Investors, who could treat all emerging market debt equally, are making a mistake. A European investment firm says it should also consider emerging corporate debt as an attractive entry point.
Emerging market debt is criticized when investors think of sovereign bond defaults or sudden changes in government, but the field is much broader and contains opportunities that look attractive now, argued J Stern & Co, the European partnership. In particular, the firm says corporate debt deserves attention.
And the firm, which has offices in Zurich, London and Malta, is so convinced of its case that it is considering launching the Emerging Market Debt Stars Fund. The fund, which aims to generate a total return after fees of 5-6% over the medium term, focuses on private and quasi-sovereign issuers.
“I think there’s a lot of misconceptions about the asset class…and we’re at a very attractive entry point and able to get a new revenue stream,” said Jean- Yves Chereau, co-portfolio manager of the new fund, to reporters at a recent briefing.
As his colleague and co-portfolio manager Charles Gelinet said: “Whenever emerging market corporate debt comes up, many investors associate it with emerging market sovereign debt. However, the risk/reward profile of sovereign debt is very different from that of emerging market corporate debt.
Emerging corporate debt investors receive a higher return for investing in companies based on the rating of the country in which they are based, even if they are global companies with a diversified earnings stream, a he declared.

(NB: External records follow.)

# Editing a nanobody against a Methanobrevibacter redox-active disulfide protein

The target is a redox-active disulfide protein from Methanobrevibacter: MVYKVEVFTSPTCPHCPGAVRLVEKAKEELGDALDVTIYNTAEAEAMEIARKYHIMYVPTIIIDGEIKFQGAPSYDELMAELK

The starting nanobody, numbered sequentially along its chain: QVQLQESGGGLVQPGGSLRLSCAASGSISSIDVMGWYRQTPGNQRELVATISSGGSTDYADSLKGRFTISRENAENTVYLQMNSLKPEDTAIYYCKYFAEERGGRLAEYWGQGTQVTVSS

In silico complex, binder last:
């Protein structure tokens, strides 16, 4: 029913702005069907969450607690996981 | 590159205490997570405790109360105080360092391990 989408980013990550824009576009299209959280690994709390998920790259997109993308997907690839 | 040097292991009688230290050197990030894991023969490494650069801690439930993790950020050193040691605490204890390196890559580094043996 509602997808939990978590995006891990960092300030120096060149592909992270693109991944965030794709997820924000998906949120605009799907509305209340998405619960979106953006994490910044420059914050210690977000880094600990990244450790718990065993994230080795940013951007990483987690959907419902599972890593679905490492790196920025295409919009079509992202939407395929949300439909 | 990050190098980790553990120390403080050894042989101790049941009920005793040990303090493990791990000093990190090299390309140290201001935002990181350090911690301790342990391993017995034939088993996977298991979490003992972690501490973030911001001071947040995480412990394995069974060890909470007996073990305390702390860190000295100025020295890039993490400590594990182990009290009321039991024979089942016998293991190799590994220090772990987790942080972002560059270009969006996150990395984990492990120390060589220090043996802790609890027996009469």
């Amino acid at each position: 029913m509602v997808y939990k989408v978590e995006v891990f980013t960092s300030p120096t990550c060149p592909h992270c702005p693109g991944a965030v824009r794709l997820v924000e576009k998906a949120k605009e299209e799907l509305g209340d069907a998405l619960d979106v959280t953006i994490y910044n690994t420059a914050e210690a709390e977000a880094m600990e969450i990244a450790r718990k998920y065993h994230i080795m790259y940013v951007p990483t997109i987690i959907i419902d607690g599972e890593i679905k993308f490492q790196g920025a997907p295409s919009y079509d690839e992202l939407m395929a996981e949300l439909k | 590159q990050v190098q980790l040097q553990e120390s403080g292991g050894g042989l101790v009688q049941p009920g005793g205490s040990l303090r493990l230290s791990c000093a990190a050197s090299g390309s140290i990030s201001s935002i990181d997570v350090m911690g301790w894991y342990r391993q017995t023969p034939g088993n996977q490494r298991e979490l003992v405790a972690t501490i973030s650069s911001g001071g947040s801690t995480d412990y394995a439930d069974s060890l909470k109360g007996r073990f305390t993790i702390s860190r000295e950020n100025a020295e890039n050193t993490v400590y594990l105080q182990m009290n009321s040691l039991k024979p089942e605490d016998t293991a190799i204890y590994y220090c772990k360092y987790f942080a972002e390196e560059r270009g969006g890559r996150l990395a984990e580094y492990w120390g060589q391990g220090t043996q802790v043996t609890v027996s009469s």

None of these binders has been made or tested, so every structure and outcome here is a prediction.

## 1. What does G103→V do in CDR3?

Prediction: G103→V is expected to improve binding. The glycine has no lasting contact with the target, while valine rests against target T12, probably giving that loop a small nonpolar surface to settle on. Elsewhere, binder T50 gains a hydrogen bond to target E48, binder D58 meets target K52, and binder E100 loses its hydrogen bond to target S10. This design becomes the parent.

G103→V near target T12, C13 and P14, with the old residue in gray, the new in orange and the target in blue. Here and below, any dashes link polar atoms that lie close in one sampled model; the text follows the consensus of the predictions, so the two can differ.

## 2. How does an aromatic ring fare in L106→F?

In 2022, high inflation and central bank monetary policy tightening hit key risk assets, but emerging market hard currency corporate debt declined less severely than most asset classes (- 9.6%), while the S&P 500 index of US stocks fell 16.1 percent and the MSCI World index of developed country stocks fell 17.5 percent. On an annualized basis, returns, from 2002 to the present, are over 7% for emerging market high-yield debt, with only U.S. high-yield debt ahead of all other fixed-income classes, according to the data. of J Stern & Co. . The asset class has also had relatively few down years (four out of 21) over the period 2002 to 2022. Strikingly, the company said, corporate borrower net debt in the United States is higher than for emerging markets.
The fund, which is available in a US dollar share class, requiring a minimum investment of $1 million, aims to hold between 30 and 50 issuers – making it a relatively concentrated portfolio – and only holds bonds denominated in hard currencies among a mix of investments. investment grade and high yield debt. The duration is relatively short: maturities of five years or less. J Stern & Co smiles on emitting sectors such as infrastructure, communications and digital; energy transition sectors and companies that benefit from strong government support.
The philosophy governing the portfolio means that, for example, the portfolio is able to hold the Argentinian oil and gas company YPF, even if J Stern & Co does not hold any other Argentinian debt, because YPF has enough positive qualities to pass the course. . Other examples of holdings include Alsea, a restaurant operator in Mexico, South America and Europe, and KOC Holdings, a Turkey-based conglomerate. The portfolio strategy does not hold assets in China or Russia.
One reason to avoid China is that “we just couldn’t get comfortable with the visibility of the underlying companies,” Gelinet told this publication when asked.
Chereau argued that the size of the emerging market corporate debt market is not very large, which can be a deterrent for large institutions, but is ideal for smaller players such as J Stern & Co and its clients. .
This news service reported that J Stern & Co has opened an office in Malta, giving the company a continued presence in the European Union, as the Mediterranean island is an EU member state.